21.1.16
Candidate Talk: Dr. Yakir Hadad
Department of electrical and computer engineering, The University of Texas at Austin
Yakir Hadad is a candidate to join the Physical Electrionics department in October 2016. He received his B.Sc. and M.Sc. (both summa cum laude) in electrical and computer engineering from Ben-Gurion University in 2006 and 2008, respectively, and a Ph.D. in electrical engineering from Tel-Aviv University in 2014. Since then he is a post-doctoral fellow at the Metamaterials and Plasmonics group led by Prof. Andrea Alu in the University of Texas at Austin working on various applications of complex media, including time variant, and nonlinear. He is currently also a visiting researcher in FOM institute AMOLF, Amsterdam, working on the theory of ordered and disordered plasmonic distributed feedback lasers. His main research interests are wave phenomena in complex media, and analytical modelling in electrodynamics.

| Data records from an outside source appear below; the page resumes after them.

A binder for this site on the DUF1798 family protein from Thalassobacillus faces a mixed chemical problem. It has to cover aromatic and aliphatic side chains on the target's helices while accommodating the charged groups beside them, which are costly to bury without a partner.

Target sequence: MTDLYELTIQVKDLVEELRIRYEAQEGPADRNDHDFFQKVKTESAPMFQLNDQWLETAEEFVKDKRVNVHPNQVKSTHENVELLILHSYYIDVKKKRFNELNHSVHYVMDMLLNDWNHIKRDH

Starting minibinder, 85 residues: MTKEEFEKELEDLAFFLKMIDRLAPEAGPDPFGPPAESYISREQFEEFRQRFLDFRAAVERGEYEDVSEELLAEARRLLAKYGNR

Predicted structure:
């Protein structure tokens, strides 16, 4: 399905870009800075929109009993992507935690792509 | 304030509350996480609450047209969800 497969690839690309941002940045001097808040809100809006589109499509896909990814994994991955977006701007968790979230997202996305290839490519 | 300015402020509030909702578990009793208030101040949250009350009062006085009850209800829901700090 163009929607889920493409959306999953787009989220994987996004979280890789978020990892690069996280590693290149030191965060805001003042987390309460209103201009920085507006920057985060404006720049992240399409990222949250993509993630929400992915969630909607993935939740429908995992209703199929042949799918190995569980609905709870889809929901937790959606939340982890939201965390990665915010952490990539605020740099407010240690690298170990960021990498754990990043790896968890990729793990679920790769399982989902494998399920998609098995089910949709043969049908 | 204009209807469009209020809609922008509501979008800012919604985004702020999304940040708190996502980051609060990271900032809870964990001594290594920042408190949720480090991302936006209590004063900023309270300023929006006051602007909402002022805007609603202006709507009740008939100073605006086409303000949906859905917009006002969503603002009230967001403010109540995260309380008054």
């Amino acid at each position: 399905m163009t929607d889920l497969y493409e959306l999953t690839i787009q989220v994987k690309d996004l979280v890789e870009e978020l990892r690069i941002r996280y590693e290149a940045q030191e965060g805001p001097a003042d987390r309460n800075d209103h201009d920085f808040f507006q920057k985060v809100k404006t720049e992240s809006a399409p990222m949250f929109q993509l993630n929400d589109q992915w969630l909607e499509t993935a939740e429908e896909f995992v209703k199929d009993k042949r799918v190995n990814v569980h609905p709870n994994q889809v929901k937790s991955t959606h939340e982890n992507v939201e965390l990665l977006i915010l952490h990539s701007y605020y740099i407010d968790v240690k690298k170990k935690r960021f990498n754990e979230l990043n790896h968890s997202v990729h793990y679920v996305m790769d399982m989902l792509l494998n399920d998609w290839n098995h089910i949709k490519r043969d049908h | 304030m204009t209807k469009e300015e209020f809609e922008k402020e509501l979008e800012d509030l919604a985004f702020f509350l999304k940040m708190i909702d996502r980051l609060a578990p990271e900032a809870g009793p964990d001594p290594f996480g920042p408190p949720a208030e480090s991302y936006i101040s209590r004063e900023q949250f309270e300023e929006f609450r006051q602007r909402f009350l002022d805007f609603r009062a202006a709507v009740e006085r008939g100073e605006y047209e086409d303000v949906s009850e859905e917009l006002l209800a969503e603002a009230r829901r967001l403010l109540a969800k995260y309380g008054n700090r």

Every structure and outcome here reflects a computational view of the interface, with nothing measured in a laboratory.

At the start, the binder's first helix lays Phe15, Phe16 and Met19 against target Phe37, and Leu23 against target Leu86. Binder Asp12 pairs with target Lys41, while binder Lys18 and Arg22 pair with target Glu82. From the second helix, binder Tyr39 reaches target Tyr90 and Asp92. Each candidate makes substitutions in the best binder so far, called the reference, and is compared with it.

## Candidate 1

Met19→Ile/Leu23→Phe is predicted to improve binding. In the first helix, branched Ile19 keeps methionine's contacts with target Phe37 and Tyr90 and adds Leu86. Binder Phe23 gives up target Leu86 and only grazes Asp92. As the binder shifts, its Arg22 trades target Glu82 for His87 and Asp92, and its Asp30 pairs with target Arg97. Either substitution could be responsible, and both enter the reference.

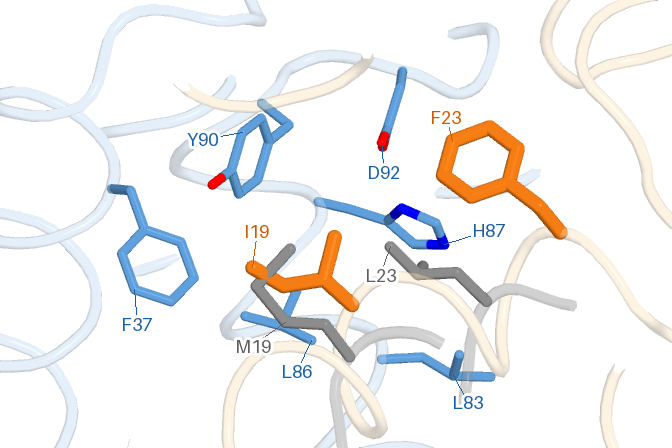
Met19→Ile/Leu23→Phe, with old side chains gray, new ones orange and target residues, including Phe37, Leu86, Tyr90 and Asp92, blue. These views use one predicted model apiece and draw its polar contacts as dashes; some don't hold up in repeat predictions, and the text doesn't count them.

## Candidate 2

Exotic wave phenomena in time-variant and nonlinear media
Abstract: Lorentz reciprocity imposes constraints on radiation and scattering. For instance, a reciprocal antenna in a reciprocal medium will have identical transmission and reception; therefore, in a dense environment a directive antenna will be prone to ‘hear’ its own echoes. In another context, Kirchhoff’s law of thermal radiation dictates that at thermal equilibrium emission and absorption rates are equal, thus imposing intrinsic constraint on efficiency of thermal energy conversion systems. Likewise, a scattering matrix in reciprocal medium will be symmetric, implying particularly that a metasurface that reflects plane wave A to plane wave B will necessarily do the reciprocal process, from B to A, with identical efficiency. Recent works have shown that in very high-Q ring resonators weak spatiotemporal modulation can create drastic non-reciprocity. In the first part of the talk I will show theoretically and experimentally that despite the typically low-Q of radiating and scattering systems, by a proper design that takes advantage of the light-cone natural filtering property, a weak and slow spatiotemporal modulation can exhibit also in these systems significant non-reciprocity, and even completely shut down the transmission or reception channels of an antenna. Possible applications are in radio frequency communication systems, nanophotonics, energy-harvesting and thermal management.

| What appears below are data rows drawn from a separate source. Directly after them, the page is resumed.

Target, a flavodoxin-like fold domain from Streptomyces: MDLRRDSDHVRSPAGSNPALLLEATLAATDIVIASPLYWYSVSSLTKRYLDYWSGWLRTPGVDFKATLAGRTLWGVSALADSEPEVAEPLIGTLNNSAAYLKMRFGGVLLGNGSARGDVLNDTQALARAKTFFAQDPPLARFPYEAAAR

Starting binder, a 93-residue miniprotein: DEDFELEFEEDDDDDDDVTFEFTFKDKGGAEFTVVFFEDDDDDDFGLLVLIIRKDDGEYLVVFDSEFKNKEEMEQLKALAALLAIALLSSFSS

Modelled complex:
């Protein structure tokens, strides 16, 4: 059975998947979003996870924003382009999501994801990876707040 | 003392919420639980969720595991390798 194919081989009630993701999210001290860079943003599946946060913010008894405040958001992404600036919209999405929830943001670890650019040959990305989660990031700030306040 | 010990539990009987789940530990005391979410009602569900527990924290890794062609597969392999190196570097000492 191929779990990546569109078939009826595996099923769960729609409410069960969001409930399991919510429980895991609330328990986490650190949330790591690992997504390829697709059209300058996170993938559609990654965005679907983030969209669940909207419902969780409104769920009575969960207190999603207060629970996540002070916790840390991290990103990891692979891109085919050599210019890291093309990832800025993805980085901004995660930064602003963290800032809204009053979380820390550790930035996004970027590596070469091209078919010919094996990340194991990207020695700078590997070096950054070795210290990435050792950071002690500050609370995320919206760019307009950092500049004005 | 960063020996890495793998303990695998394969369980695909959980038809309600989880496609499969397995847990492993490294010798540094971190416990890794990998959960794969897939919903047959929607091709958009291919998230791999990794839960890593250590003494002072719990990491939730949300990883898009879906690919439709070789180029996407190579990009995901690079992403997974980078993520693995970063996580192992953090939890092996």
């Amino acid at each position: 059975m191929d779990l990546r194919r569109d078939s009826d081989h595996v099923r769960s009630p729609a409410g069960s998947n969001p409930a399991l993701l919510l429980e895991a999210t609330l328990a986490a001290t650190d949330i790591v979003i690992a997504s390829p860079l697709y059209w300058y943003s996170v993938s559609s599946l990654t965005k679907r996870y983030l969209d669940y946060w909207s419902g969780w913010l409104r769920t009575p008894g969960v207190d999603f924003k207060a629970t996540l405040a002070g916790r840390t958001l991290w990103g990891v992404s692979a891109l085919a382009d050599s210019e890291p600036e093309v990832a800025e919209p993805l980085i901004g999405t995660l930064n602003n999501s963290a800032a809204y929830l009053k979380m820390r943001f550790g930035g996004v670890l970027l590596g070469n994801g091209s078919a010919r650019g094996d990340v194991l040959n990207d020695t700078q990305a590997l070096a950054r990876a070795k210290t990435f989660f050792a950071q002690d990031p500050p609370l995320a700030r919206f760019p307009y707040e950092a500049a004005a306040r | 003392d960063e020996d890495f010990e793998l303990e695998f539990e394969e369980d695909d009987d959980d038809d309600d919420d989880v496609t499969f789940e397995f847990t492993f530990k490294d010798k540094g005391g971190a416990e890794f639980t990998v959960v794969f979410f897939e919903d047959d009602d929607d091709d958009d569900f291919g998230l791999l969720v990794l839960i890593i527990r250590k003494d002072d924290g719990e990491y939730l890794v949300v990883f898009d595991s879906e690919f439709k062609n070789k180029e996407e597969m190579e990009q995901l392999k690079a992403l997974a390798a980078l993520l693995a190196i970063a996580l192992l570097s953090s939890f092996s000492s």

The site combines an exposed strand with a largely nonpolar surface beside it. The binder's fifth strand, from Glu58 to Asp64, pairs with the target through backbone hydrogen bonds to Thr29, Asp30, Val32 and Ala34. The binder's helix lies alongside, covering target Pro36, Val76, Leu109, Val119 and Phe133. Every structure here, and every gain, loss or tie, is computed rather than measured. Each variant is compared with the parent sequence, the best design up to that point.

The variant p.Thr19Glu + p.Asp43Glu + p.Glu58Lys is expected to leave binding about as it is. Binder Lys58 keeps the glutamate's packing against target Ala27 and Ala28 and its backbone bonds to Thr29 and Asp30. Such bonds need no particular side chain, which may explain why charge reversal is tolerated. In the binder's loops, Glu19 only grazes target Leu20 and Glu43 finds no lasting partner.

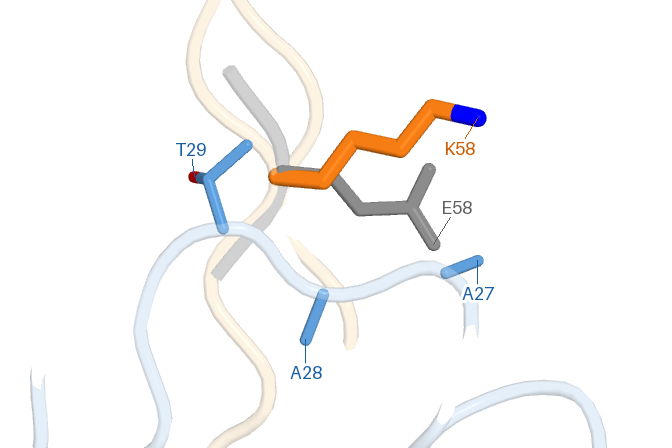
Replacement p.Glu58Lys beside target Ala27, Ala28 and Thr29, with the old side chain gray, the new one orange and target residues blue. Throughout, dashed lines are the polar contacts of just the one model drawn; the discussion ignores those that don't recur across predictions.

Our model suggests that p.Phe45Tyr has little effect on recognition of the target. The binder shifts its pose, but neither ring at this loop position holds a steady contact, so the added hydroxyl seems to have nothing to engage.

Non-reciprocity and broken time-reversal symmetry were also connected with classical analogs of topological insulators, using ferrites and time-modulation, but yet not nonlinearities. However before studying the physics of 2D or 3D nonlinear topological structures, the fundamental physics of the 1D case should be explored. To that end in the second part of the talk I will discuss the canonical Su-Schrieffer-Heeger (SSH) model, and show that the inclusion of suitable third-order Kerr nonlinearities in the model opens rich physics in topological insulators, including the possibility of supporting self-induced topological transitions based on the applied intensity. A new class of topological solutions will be introduced and discussed, as well as the conditions under which they are achieved, and their dynamics as a function of applied intensity.

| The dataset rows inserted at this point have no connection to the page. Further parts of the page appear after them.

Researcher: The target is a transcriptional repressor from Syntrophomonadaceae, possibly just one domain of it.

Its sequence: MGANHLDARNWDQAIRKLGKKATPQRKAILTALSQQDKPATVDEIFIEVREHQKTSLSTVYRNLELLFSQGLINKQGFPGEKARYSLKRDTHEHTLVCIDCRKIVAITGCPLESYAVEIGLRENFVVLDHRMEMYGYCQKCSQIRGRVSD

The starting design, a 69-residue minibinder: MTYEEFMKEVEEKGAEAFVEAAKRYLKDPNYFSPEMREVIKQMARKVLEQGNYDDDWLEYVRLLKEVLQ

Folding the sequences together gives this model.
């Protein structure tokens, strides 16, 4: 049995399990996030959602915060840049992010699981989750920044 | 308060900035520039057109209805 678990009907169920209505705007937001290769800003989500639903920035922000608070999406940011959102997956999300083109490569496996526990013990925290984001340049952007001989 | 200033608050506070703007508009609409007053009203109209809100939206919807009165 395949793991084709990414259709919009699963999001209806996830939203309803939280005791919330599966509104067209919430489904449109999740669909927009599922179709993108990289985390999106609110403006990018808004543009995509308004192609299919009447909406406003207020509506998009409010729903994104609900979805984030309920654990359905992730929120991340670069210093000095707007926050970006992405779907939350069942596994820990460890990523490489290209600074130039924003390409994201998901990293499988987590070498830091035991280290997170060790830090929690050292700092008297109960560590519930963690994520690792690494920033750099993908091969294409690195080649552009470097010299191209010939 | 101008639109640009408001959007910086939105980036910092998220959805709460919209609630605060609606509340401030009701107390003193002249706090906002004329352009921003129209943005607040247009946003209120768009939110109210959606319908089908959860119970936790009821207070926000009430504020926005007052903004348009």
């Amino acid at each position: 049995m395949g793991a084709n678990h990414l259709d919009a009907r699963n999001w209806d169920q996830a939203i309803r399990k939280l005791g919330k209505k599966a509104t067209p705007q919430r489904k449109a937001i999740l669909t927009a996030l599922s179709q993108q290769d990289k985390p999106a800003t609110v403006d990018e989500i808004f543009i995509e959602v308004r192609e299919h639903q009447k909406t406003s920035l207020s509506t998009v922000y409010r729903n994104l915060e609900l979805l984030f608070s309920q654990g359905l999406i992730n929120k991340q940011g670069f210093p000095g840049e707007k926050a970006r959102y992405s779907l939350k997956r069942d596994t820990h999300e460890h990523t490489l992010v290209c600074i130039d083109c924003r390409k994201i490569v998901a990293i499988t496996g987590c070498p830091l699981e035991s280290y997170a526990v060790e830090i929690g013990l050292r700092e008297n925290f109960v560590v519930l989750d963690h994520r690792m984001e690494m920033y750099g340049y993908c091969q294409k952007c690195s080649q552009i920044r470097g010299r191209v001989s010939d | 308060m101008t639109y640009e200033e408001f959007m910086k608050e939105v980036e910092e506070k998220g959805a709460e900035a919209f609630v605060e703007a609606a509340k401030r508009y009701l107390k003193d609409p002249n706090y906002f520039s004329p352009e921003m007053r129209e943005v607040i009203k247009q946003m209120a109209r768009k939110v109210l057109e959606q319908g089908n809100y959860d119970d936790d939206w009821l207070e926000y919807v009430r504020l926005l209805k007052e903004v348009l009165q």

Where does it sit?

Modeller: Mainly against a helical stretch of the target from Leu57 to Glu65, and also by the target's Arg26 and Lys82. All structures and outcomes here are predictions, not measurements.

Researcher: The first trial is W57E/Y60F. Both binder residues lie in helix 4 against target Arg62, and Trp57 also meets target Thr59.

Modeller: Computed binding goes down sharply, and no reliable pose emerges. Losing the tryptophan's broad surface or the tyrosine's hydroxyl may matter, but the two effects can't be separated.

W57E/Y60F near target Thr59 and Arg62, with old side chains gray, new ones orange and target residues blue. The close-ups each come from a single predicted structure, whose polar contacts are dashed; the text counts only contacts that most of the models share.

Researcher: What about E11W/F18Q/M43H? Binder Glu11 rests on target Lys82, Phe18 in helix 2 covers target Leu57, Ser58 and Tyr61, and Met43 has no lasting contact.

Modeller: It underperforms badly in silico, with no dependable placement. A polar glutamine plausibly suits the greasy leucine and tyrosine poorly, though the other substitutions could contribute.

Short Bio: Yakir Hadad received his B.Sc. and M.Sc. (both summa cum laude) in electrical and computer engineering from Ben-Gurion University in 2006 and 2008, respectively, and a Ph.D. in electrical engineering from Tel-Aviv University in 2014. Since then he is a post-doctoral fellow at the Metamaterials and Plasmonics group led by Prof. Andrea Alu in the University of Texas at Austin working on various applications of complex media, including time variant, and nonlinear. He is currently also a visiting researcher in FOM institute AMOLF, Amsterdam, working on the theory of ordered and disordered plasmonic distributed feedback lasers. His main research interests are wave phenomena in complex media, and analytical modelling in electrodynamics.
Thursday, January 21st, 2015, at 15:00
Room 011, Kitot building